**Task objective**
From the entries provided below, copy each line that contains the word "loop".

**Task data**
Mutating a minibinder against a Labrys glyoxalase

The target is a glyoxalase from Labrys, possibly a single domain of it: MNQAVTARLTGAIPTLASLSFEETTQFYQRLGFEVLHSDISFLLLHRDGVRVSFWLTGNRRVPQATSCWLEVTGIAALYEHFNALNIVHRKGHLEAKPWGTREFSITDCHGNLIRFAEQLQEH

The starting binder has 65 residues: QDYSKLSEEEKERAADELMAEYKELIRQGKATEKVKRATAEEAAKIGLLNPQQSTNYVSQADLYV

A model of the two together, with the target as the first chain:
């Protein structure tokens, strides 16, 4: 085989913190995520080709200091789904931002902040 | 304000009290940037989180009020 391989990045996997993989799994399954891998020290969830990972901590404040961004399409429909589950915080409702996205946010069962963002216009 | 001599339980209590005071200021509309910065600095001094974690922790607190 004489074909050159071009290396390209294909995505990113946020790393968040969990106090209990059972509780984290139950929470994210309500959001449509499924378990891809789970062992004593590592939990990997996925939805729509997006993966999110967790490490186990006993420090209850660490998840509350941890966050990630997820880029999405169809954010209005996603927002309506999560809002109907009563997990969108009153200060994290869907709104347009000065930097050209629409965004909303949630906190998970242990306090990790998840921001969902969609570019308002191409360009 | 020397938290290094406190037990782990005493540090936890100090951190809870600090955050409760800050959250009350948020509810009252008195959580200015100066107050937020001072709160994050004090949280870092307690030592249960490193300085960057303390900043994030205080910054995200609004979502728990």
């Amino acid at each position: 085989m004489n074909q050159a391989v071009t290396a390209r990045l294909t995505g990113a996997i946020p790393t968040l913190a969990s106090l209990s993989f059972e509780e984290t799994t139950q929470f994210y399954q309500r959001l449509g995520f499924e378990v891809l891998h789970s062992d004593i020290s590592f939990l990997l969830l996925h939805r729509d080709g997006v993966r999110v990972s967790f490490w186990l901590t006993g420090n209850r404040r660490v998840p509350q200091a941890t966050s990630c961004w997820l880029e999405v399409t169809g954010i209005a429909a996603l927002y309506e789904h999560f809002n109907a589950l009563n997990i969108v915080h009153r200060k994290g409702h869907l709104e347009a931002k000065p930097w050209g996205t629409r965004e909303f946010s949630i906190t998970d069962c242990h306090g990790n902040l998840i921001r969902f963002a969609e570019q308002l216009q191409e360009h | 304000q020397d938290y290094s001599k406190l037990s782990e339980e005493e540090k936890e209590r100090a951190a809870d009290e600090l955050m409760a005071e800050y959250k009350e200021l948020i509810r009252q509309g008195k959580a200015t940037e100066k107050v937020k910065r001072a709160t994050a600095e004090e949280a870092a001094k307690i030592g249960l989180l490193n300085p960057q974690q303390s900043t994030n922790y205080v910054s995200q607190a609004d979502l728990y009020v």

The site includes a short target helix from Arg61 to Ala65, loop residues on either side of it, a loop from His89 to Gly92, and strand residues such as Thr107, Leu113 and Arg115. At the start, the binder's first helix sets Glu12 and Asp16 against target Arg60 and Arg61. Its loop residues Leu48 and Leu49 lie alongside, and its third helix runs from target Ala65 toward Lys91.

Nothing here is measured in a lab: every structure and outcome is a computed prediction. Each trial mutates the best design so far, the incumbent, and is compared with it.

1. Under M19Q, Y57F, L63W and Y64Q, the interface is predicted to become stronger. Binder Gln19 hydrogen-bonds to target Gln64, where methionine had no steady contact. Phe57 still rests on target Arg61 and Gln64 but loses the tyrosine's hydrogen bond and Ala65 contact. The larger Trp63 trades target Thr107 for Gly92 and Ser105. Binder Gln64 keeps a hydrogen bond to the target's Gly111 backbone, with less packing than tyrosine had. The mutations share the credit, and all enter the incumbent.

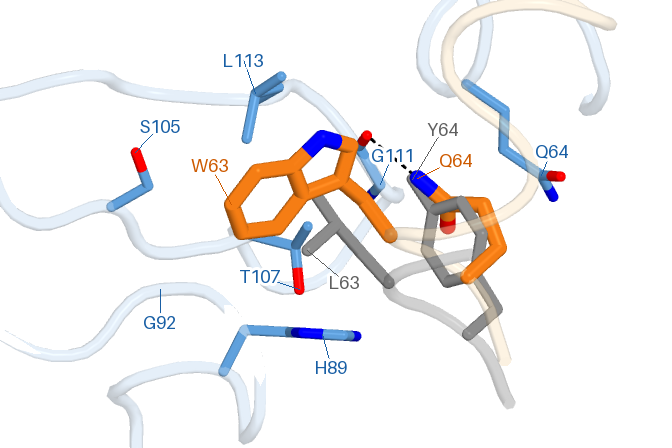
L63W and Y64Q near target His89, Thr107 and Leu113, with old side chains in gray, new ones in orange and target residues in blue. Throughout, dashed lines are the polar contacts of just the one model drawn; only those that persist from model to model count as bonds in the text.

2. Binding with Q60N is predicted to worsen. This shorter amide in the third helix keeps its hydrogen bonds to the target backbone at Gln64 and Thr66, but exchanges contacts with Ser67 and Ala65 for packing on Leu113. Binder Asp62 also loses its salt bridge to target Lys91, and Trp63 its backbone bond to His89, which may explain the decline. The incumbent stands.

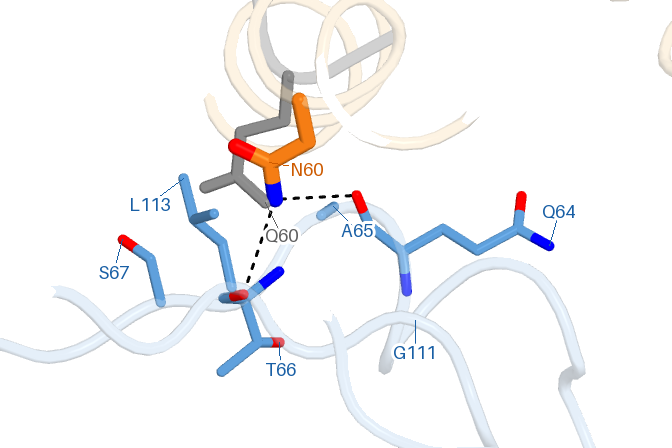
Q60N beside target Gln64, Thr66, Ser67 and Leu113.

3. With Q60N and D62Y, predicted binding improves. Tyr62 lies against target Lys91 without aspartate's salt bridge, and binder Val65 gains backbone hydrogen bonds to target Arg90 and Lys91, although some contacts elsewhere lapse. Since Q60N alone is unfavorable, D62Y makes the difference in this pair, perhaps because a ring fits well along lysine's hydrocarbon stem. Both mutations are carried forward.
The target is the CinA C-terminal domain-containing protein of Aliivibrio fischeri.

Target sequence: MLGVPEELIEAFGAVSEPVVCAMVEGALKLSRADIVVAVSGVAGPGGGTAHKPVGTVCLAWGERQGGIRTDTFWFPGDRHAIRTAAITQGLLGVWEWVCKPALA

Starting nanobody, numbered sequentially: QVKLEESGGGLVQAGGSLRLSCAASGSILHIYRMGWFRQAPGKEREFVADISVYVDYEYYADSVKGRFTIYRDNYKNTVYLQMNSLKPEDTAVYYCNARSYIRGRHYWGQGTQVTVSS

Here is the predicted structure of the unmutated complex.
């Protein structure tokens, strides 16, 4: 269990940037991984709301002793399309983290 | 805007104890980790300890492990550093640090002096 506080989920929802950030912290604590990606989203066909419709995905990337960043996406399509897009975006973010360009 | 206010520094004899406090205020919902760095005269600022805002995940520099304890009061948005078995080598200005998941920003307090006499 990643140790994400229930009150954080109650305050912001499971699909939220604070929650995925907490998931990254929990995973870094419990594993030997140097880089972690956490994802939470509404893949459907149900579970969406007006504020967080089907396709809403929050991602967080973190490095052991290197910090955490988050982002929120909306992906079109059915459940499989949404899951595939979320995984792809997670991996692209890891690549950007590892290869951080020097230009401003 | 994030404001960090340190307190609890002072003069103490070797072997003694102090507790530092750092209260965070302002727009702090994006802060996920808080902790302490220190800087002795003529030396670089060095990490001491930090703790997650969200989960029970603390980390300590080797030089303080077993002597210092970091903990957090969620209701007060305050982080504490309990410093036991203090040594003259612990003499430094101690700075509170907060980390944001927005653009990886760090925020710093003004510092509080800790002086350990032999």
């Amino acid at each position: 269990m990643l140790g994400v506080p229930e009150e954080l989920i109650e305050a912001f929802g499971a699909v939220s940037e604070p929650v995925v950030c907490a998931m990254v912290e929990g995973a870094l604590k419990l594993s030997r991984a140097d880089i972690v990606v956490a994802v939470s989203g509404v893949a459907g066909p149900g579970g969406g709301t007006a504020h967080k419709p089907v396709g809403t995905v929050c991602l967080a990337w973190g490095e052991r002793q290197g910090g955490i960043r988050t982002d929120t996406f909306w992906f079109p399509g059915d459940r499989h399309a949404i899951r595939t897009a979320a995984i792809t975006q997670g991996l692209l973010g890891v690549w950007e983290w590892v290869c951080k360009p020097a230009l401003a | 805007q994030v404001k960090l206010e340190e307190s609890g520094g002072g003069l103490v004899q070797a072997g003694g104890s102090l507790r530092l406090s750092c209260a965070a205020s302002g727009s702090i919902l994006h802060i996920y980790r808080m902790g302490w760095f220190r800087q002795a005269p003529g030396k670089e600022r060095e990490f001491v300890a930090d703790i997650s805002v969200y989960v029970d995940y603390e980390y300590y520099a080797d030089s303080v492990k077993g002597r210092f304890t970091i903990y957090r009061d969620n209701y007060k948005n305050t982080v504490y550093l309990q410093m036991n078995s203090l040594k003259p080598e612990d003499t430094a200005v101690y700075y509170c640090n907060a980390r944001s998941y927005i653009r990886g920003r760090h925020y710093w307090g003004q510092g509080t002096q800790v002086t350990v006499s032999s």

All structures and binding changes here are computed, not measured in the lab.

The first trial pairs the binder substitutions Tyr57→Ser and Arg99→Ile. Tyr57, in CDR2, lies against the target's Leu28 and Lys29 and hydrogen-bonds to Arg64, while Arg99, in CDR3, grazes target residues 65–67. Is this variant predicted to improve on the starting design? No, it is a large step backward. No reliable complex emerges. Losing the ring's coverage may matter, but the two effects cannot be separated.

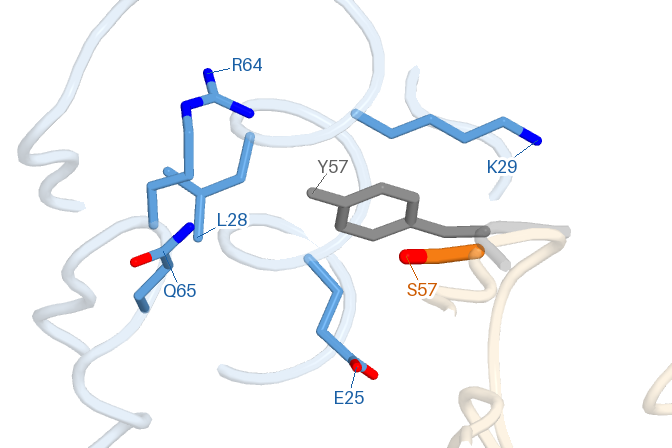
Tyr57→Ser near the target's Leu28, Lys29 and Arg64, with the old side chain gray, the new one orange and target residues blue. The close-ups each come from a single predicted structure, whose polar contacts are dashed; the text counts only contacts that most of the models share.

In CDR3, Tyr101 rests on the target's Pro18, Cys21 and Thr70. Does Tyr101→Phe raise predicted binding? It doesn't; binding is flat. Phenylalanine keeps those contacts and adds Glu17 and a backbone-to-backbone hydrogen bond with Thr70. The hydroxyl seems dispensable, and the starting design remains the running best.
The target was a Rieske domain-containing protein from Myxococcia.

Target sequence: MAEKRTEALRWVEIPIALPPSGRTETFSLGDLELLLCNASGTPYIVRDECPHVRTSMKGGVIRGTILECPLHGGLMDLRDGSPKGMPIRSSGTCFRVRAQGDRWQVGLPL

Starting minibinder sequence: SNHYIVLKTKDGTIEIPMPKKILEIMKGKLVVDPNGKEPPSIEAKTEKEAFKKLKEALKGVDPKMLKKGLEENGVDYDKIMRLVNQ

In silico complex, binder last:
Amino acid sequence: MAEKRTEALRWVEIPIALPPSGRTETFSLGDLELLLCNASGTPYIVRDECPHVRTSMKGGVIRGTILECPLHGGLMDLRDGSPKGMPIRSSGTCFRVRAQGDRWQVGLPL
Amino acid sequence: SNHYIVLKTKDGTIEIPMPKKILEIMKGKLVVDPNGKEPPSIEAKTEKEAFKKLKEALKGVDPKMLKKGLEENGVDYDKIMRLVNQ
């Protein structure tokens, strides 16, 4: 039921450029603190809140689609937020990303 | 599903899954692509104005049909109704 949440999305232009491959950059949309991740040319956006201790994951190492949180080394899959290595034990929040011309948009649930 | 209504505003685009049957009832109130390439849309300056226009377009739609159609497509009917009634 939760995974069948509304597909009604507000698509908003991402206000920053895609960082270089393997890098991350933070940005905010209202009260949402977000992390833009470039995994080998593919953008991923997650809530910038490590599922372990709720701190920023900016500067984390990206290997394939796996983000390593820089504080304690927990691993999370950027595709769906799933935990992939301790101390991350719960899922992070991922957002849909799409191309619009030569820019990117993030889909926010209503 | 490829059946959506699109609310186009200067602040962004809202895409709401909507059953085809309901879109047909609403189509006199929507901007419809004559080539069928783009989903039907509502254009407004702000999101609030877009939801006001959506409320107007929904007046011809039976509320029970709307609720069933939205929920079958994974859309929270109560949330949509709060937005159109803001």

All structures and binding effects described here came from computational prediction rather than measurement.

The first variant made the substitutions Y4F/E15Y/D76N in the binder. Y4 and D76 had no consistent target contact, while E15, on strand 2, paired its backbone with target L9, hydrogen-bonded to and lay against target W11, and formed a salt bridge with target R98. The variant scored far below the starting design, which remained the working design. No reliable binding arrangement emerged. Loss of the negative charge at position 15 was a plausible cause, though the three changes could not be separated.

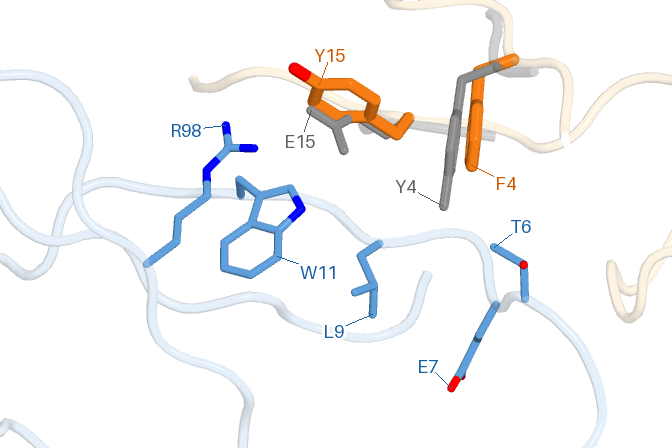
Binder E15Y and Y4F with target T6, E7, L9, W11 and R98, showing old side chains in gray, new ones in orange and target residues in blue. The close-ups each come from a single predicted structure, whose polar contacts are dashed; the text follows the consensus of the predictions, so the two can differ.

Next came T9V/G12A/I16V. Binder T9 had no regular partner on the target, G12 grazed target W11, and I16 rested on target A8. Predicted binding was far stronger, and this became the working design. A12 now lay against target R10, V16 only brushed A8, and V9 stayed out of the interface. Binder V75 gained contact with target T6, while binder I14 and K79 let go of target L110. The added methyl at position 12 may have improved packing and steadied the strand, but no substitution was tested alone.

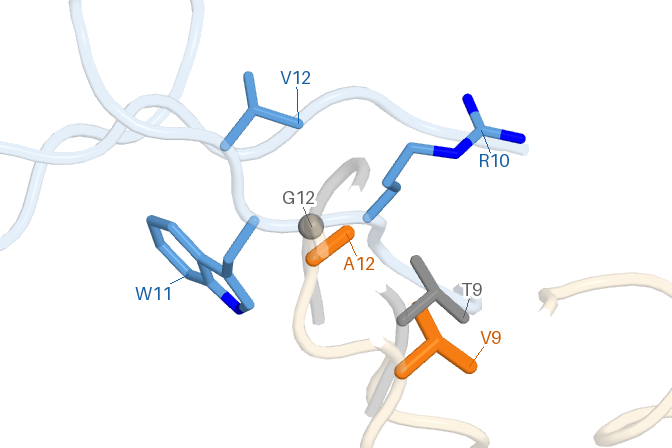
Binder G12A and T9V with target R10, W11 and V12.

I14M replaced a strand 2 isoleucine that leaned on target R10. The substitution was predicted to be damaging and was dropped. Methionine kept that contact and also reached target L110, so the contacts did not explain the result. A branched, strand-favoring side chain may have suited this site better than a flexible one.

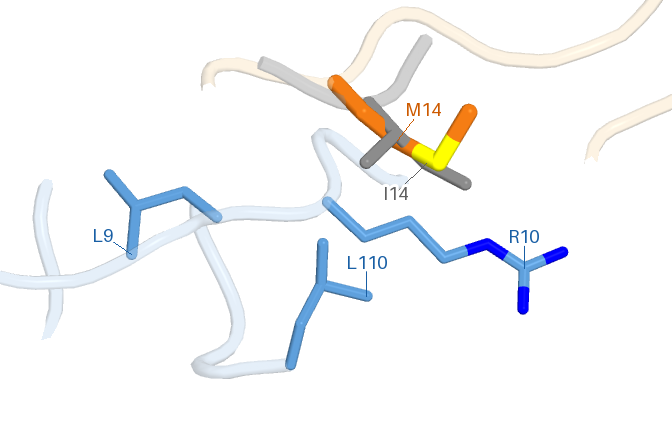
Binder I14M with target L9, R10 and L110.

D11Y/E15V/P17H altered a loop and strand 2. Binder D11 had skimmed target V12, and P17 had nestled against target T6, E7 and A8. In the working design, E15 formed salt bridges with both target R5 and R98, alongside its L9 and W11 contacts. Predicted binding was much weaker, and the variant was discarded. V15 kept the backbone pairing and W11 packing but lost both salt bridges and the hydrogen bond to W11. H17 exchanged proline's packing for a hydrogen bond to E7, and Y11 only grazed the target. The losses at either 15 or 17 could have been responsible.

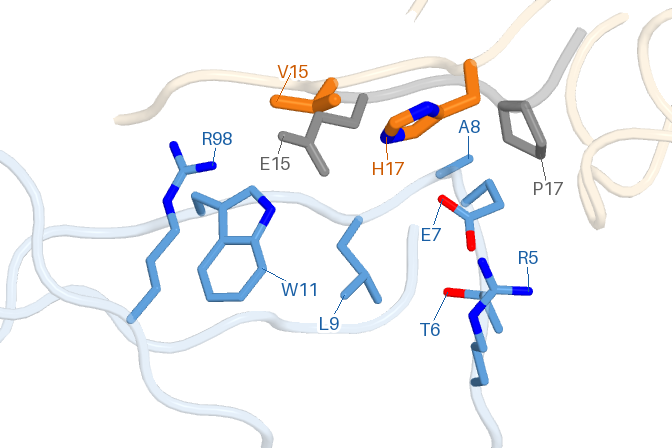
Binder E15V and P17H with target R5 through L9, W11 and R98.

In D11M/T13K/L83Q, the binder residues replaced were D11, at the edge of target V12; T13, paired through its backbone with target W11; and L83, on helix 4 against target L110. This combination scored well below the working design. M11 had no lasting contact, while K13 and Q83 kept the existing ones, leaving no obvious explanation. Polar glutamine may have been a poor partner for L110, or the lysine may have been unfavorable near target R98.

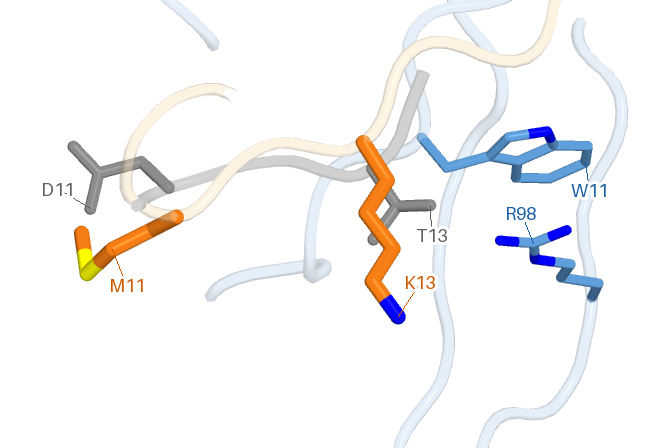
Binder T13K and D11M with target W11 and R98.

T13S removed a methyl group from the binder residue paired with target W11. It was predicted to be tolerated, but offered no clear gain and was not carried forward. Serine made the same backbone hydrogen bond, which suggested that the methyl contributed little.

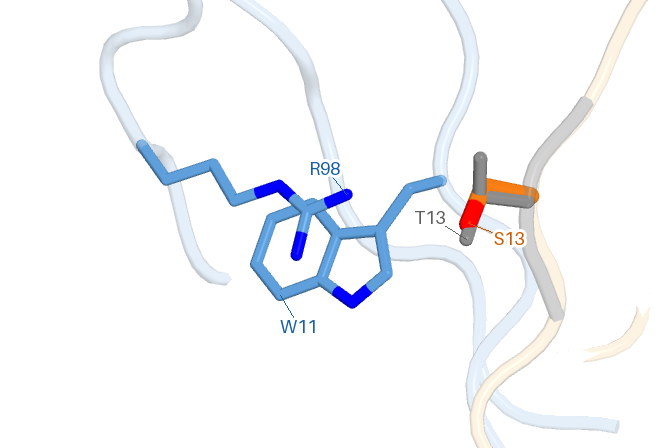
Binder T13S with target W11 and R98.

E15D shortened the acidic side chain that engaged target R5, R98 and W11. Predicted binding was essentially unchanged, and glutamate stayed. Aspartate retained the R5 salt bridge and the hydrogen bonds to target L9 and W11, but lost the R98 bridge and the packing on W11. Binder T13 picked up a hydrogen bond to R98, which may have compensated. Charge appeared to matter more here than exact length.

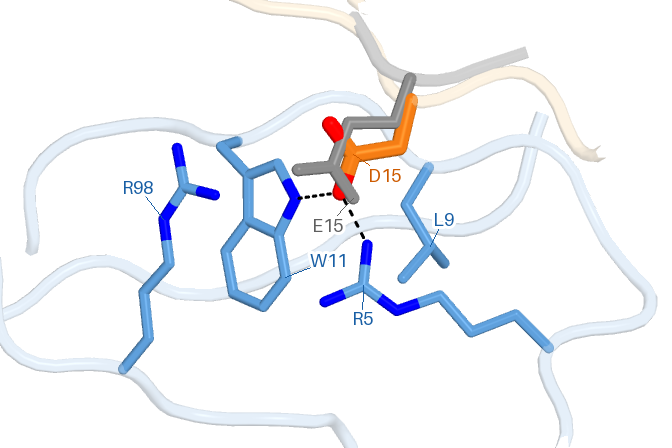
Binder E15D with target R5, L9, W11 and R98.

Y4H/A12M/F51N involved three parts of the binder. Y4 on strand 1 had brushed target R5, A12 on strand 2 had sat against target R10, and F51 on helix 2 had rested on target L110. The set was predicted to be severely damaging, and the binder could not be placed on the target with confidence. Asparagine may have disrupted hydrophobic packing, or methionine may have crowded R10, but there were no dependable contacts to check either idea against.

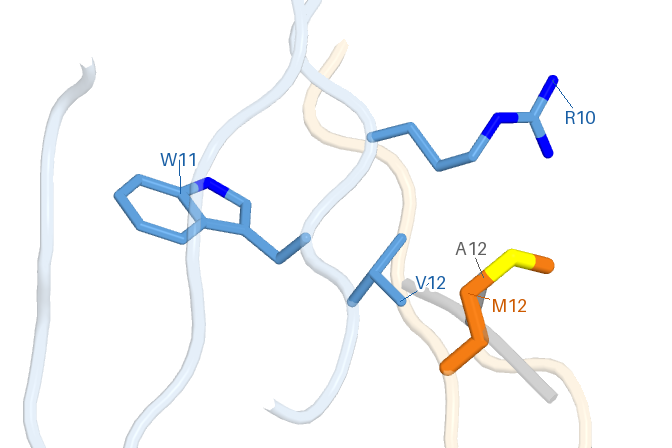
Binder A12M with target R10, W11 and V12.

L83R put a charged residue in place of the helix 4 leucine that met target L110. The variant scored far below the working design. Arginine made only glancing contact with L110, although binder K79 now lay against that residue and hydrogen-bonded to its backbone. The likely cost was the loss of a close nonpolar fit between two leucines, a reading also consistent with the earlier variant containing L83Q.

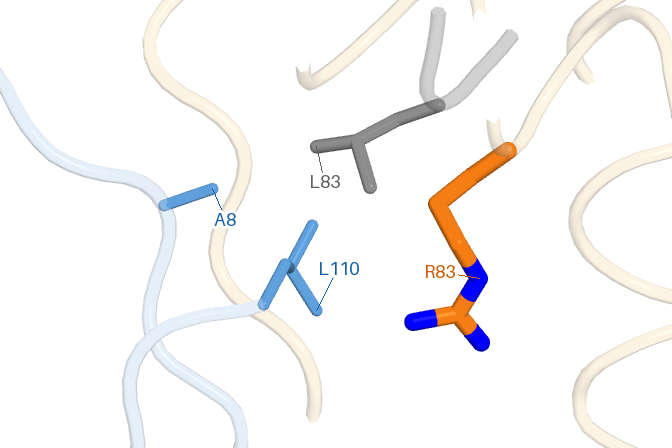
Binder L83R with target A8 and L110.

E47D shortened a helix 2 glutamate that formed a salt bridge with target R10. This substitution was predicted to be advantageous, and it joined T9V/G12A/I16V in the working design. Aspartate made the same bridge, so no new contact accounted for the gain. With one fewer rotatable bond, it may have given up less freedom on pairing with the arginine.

**Reply**
The site includes a short target helix from Arg61 to Ala65, loop residues on either side of it, a loop from His89 to Gly92, and strand residues such as Thr107, Leu113 and Arg115. At the start, the binder's first helix sets Glu12 and Asp16 against target Arg60 and Arg61. Its loop residues Leu48 and Leu49 lie alongside, and its third helix runs from target Ala65 toward Lys91.
D11Y/E15V/P17H altered a loop and strand 2. Binder D11 had skimmed target V12, and P17 had nestled against target T6, E7 and A8. In the working design, E15 formed salt bridges with both target R5 and R98, alongside its L9 and W11 contacts. Predicted binding was much weaker, and the variant was discarded. V15 kept the backbone pairing and W11 packing but lost both salt bridges and the hydrogen bond to W11. H17 exchanged proline's packing for a hydrogen bond to E7, and Y11 only grazed the target. The losses at either 15 or 17 could have been responsible.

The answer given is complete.